Stored data:
┌──
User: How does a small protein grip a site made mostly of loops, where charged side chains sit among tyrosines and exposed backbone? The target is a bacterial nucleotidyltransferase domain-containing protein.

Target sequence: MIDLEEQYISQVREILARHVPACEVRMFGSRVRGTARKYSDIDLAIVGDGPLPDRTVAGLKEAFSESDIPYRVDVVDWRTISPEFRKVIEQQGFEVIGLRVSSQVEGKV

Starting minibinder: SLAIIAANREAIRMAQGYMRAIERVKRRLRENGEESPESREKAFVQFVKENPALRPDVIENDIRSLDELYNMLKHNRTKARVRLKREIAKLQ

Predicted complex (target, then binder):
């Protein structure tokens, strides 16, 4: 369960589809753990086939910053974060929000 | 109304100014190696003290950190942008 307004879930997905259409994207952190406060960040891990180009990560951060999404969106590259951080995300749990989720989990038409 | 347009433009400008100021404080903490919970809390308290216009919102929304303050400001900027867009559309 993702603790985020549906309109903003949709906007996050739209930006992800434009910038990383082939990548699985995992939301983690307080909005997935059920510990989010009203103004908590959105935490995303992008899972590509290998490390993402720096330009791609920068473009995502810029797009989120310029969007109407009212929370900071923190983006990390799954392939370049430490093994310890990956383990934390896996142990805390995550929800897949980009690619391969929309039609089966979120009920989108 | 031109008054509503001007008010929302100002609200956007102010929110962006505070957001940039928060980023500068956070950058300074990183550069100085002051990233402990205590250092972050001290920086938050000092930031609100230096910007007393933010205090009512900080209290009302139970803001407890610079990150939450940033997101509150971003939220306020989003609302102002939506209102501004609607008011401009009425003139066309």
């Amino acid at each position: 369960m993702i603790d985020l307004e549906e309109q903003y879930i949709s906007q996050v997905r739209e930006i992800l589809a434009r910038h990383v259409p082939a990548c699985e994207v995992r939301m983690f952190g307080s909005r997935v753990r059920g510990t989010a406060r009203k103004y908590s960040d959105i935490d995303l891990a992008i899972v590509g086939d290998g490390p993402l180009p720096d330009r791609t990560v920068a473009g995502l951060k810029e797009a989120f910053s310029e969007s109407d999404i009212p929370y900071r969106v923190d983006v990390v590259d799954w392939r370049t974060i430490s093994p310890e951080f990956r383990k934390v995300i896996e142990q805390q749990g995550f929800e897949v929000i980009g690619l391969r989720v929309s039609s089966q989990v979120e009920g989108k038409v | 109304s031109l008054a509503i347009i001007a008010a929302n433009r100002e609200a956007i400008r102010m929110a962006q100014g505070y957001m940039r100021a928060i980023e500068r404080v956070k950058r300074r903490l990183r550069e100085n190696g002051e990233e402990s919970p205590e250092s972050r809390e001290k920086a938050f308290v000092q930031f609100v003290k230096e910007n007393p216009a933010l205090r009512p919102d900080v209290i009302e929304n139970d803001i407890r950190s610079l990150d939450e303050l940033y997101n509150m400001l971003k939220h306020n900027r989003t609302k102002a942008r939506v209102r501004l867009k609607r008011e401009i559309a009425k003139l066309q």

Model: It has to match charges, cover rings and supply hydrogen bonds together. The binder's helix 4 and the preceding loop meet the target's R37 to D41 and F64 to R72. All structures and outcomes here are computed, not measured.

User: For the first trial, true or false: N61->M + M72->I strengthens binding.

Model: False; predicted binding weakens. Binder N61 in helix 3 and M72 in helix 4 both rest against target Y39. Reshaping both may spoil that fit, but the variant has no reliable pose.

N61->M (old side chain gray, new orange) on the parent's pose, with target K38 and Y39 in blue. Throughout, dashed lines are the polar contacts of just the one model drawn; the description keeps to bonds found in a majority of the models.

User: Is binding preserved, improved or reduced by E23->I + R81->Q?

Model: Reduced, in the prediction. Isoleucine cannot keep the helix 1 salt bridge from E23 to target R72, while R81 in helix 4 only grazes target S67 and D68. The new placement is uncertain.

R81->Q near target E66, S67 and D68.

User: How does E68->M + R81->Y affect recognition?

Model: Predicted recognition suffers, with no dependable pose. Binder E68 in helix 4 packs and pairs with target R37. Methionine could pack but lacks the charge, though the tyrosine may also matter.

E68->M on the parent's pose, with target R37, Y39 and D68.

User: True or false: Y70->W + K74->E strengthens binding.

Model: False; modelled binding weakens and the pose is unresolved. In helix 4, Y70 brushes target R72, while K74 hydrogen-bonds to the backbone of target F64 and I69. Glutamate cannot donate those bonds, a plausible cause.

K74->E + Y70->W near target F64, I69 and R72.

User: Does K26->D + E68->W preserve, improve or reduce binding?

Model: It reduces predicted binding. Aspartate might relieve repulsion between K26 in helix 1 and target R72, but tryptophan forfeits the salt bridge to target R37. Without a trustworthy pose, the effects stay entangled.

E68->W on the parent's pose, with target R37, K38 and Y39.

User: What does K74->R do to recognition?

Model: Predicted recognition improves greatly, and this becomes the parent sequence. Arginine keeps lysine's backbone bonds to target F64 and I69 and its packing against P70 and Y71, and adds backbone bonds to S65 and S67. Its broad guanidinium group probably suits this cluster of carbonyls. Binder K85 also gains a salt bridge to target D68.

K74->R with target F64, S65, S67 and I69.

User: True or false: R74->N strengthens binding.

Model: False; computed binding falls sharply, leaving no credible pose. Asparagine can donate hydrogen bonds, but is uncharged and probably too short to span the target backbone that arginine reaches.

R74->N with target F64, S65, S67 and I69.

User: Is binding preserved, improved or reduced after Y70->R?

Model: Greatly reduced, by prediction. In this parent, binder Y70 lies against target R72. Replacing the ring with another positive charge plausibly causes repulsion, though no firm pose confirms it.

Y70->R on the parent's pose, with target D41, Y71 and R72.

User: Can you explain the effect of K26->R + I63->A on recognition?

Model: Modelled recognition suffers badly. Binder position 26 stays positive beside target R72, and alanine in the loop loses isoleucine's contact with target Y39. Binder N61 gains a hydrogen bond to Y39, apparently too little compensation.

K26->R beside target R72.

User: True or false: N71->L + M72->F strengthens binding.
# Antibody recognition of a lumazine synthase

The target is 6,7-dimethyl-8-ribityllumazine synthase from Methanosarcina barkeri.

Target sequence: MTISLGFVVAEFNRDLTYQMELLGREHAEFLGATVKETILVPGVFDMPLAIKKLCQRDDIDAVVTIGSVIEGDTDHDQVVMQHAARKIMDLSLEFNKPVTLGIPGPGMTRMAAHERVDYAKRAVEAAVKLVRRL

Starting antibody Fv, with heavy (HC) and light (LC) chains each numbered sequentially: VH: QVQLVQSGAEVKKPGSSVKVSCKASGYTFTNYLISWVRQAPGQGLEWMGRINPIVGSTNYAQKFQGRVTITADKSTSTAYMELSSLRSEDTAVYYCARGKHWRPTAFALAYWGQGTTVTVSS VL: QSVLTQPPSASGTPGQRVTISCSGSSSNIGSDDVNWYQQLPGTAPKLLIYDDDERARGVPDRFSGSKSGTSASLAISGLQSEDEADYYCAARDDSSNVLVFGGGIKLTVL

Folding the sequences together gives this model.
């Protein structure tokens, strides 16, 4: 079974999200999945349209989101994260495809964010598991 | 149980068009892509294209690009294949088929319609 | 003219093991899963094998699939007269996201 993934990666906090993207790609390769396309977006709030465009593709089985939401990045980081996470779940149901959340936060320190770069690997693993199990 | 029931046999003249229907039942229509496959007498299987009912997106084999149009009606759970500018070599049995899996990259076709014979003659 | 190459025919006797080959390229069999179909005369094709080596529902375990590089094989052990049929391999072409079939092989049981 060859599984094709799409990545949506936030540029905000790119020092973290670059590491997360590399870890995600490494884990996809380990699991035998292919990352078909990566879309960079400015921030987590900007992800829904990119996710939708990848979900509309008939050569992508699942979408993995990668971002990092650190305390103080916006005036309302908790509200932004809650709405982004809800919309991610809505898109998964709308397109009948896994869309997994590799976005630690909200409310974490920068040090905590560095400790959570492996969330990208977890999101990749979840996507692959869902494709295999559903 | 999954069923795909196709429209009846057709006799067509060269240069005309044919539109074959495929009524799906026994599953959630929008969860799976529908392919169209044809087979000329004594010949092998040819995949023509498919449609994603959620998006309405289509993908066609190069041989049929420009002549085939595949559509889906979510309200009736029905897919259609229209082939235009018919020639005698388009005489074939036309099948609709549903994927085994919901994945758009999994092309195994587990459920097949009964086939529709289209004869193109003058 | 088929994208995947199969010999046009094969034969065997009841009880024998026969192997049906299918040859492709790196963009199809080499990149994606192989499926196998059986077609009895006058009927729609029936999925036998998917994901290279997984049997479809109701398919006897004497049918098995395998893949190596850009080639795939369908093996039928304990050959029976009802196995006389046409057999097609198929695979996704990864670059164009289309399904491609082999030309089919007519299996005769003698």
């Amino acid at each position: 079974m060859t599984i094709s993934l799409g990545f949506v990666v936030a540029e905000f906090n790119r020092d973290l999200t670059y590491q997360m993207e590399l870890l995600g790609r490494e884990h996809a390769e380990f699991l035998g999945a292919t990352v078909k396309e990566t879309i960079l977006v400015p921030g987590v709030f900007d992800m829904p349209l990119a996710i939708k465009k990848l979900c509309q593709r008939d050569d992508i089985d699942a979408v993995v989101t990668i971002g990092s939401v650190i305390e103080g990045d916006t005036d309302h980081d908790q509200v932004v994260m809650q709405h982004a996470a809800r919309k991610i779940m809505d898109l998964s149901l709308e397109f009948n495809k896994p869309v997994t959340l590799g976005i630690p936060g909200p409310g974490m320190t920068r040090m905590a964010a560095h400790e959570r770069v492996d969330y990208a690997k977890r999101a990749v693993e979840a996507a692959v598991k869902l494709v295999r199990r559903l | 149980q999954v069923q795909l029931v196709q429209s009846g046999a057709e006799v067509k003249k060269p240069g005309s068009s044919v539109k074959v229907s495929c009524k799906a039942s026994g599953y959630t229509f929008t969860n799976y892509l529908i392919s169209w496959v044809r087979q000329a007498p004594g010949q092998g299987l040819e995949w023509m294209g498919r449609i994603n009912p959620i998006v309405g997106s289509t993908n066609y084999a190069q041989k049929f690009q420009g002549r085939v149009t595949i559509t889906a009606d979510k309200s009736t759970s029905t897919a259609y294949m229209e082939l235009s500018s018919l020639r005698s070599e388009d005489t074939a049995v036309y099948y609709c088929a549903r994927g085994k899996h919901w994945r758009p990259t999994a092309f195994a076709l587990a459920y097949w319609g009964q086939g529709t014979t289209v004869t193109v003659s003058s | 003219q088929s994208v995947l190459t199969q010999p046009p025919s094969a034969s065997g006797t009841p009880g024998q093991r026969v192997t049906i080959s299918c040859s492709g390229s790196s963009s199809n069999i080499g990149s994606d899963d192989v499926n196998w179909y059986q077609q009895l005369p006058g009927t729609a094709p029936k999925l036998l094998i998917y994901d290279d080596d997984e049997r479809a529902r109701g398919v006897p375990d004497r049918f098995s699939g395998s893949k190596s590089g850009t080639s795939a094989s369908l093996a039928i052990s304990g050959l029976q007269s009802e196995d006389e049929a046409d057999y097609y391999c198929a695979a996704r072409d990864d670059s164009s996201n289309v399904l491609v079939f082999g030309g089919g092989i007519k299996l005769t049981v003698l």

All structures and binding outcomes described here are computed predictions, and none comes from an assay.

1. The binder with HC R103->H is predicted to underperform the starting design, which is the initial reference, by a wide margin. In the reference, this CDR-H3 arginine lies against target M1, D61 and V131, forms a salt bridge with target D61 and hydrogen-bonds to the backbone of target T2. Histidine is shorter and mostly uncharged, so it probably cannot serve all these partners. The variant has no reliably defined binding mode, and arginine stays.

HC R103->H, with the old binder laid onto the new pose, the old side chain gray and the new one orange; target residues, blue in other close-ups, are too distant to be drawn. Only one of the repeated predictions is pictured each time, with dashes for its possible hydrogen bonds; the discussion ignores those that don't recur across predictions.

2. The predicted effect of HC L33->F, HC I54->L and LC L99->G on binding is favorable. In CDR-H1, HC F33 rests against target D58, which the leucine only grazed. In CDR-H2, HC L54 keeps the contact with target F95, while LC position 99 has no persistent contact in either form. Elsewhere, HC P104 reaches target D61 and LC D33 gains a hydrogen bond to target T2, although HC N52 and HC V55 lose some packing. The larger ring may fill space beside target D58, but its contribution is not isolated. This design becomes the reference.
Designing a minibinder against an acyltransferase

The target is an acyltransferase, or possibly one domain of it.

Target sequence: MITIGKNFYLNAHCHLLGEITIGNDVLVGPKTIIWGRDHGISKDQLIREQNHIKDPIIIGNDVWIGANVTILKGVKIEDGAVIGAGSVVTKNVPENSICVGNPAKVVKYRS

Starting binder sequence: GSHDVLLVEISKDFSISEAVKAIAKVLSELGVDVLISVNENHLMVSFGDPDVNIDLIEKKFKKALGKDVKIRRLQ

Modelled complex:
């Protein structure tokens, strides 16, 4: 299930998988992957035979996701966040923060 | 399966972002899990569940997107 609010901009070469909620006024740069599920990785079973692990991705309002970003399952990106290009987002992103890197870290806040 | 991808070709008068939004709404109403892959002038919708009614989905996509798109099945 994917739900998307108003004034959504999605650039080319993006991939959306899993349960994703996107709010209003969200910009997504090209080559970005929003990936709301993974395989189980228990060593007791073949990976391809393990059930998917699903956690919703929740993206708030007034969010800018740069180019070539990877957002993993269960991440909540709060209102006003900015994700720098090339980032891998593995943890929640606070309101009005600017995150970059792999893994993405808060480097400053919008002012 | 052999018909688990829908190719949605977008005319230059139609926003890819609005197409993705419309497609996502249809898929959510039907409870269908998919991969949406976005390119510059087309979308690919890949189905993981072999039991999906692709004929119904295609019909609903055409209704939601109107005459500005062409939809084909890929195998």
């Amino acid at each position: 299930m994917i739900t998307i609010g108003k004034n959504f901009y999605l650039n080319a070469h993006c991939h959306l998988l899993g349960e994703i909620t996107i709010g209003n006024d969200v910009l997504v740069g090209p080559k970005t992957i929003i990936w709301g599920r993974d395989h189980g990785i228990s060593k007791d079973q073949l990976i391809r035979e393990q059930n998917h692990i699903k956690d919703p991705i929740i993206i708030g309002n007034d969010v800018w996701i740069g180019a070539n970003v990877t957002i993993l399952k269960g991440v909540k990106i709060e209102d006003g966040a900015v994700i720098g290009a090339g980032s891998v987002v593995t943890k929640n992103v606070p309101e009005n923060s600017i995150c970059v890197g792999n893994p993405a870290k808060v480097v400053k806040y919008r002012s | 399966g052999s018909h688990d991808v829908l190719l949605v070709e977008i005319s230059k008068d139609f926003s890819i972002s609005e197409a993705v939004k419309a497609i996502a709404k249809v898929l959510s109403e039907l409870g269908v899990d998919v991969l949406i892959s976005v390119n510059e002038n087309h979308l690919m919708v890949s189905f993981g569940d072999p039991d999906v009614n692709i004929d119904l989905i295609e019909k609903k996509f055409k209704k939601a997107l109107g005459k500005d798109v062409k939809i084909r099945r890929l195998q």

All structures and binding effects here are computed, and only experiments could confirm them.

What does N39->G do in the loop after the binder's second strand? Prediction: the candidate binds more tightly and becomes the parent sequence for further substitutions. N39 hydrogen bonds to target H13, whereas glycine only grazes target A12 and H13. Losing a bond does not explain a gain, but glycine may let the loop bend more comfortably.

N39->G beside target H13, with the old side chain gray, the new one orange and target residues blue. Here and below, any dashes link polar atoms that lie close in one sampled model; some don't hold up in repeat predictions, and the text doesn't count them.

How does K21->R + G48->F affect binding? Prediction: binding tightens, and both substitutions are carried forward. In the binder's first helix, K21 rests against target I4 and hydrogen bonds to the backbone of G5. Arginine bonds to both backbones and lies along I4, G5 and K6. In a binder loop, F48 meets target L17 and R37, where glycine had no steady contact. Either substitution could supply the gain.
└──
● Task to carry out:
Give back exactly the lines above, from the line containing "Model: Modelled recognition" through the line containing "The target is 6,7-dimethyl-8-ribityllumazine", with both end lines and nothing more.

● Result:
Model: Modelled recognition suffers badly. Binder position 26 stays positive beside target R72, and alanine in the loop loses isoleucine's contact with target Y39. Binder N61 gains a hydrogen bond to Y39, apparently too little compensation.

K26->R beside target R72.

User: True or false: N71->L + M72->F strengthens binding.
# Antibody recognition of a lumazine synthase

The target is 6,7-dimethyl-8-ribityllumazine synthase from Methanosarcina barkeri.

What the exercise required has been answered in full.